Putin setzt derweil seine Taktik der Schmeichelei ein. Er hat schnell verstanden, wie er die Amerikaner in eine für Russland nützliche Position bringen kann. Gleich zu Beginn von Trumps neuer Amtszeit hätschelte er diesen, während sich das russische Aussenministerium weiterhin als absoluter Gegner des Westens gab. Nun schwenkt auch Russlands Aussenminister Sergei Lawrow um und lobt Trump als den «ersten westlichen Politiker überhaupt», der die russische Position begreife.

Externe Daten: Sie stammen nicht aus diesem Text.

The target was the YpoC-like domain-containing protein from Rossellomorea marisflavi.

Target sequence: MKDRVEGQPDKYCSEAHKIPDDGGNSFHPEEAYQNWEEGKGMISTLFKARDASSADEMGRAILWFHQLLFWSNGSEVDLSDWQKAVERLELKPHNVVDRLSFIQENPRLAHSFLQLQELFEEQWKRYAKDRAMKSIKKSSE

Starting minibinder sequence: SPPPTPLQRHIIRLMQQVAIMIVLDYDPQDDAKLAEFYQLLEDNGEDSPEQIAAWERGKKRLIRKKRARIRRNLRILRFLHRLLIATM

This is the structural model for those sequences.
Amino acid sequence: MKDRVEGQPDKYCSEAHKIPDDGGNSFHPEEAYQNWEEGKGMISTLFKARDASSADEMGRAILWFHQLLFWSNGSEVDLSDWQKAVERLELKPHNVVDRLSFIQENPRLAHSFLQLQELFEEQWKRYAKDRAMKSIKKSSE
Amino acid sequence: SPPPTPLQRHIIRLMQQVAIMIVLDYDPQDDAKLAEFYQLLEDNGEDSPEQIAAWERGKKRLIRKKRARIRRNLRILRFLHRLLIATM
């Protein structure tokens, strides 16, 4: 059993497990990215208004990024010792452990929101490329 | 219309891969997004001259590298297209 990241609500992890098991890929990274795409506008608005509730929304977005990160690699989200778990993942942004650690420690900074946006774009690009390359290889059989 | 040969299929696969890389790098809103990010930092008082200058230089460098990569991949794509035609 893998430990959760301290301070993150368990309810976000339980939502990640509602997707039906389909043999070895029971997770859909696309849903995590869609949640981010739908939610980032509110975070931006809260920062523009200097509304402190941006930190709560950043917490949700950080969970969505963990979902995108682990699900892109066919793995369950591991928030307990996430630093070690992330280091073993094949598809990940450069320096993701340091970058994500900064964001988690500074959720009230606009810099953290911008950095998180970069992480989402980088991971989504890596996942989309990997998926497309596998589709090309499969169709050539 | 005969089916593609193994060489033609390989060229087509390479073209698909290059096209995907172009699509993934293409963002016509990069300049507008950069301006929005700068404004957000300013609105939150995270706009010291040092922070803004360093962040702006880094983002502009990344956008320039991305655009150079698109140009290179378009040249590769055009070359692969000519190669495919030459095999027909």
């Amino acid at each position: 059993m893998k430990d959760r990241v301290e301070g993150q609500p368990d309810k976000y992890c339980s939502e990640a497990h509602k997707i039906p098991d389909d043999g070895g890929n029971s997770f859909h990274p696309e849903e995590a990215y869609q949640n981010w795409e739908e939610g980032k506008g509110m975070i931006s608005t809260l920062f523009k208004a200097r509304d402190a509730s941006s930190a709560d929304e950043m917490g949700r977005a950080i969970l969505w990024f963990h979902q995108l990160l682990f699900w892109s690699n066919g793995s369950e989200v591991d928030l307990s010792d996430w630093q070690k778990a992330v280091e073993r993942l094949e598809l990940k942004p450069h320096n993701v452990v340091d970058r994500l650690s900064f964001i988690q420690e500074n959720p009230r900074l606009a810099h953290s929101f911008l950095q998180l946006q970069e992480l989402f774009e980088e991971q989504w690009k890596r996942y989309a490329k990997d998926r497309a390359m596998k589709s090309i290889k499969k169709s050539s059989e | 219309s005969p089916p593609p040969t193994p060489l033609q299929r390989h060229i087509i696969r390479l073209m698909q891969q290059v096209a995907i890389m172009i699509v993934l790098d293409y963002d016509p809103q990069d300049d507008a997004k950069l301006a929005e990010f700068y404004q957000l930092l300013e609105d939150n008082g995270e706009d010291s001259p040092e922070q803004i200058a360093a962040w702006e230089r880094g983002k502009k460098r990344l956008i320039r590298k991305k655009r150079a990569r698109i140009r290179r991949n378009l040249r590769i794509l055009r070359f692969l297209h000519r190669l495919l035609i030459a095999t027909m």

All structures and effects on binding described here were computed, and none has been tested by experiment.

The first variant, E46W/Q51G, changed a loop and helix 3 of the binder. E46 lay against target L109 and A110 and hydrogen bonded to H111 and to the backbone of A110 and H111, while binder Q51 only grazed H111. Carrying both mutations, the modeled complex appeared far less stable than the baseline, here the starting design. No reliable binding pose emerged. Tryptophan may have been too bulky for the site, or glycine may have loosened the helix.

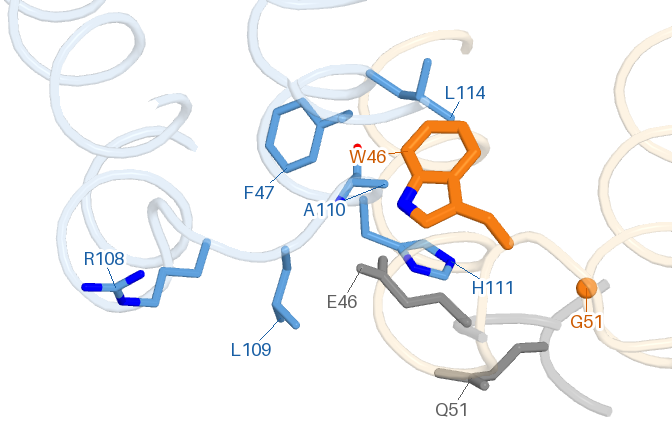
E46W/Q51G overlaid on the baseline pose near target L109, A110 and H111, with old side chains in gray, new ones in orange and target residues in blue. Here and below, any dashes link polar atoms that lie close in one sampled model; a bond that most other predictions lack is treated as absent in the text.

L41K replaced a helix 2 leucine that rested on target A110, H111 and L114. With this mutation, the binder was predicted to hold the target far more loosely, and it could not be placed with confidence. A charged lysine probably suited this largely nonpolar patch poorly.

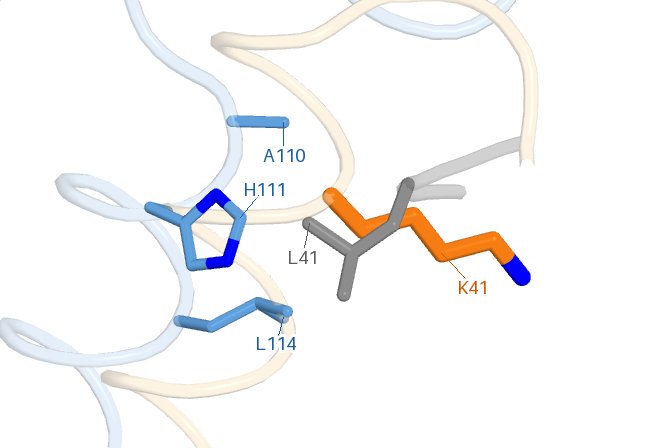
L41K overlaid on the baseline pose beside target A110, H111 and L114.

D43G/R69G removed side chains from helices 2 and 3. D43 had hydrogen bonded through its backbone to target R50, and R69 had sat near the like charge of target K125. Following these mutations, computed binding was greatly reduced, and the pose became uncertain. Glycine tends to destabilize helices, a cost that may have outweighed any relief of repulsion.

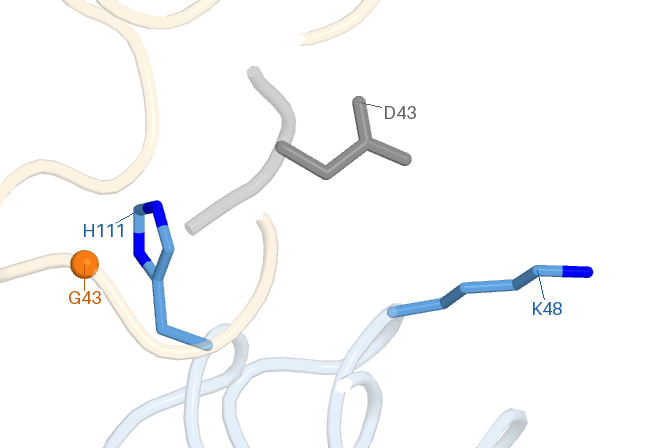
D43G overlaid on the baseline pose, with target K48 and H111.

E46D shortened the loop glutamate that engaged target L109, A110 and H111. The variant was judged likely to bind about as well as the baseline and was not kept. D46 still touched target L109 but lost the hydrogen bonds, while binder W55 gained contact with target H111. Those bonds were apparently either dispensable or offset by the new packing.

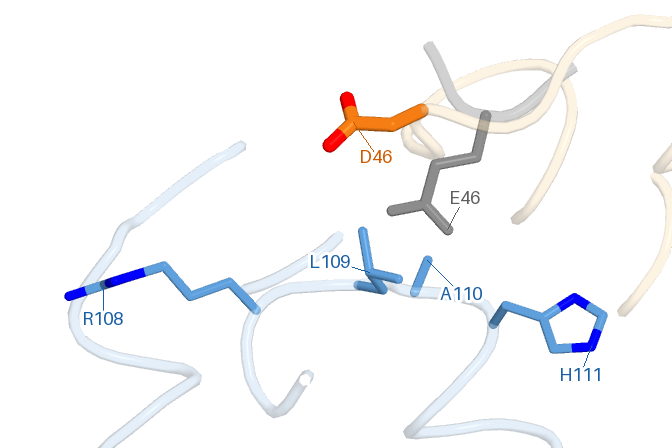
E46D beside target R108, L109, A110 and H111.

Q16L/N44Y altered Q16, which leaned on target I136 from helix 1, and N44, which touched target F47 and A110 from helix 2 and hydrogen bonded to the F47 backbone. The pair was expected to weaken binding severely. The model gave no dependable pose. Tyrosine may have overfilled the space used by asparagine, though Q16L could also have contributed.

Der neue Gegenspieler war schnell gefunden: Europa. Jene Länder also, die Moskau bis vor kurzem noch als «zustimmend grunzende Satelliten der Vereinigten Staaten» ansah, als Vasallen ohne jegliche Entscheidungsfreiheit. Nun sind sie es, die an allem Schuld sein sollen. Sie seien «Rüpel», wie Putin am Mittwoch in der St. Petersburger Drohnenfabrik sagt. Ja, sie hätten Donald Trump während seiner Wahlkampagne in den USA geradezu «gemobbt». Dieser aber benehme sich nun «ganz zurückhaltend». «Ein recht intelligentes Verhalten», meint Putin, während er verschmitzt in die Kameras des Staatsfernsehens schaut.
Das russische System ist längst auf den Krieg getrimmt
Während es Trump darum geht, den Krieg in der Ukraine, wie er seinen Wählern versprochen hatte, schnell zu beenden, kann Putin warten. Er sieht in dem Amerikaner eine Möglichkeit, Zeit zu gewinnen. Jedes Ergebnis der gemeinsamen Gespräche ist für Moskau bereits ein Erfolg. Putin hat keine Eile: Sein System ist längst auf den Krieg ausgerichtet – politisch, wirtschaftlich, gesellschaftlich.
Putin setzt weiterhin auf seine Maximalforderungen in der Ukraine: Die «Anfangsgründe des Konflikts» müssten beseitigt werden, sagt er immer wieder. Damit meint er nicht zuletzt die Ausweitung der Nato. Schon allein deshalb dürfte Russland keine europäischen Soldaten entlang der Frontlinie akzeptieren. Putin meint aber auch die angebliche «Vernichtung alles Russischen in der Ukraine». Der Kremlherrscher ist nie von seinem Vorhaben abgerückt, eine russlandfreundliche Ukraine zu schaffen. So füttert er weiterhin das Narrativ, Moskau sei stets bereit für Verhandlungen gewesen. Es seien lediglich Selenski und die Europäer, die am Krieg festhielten.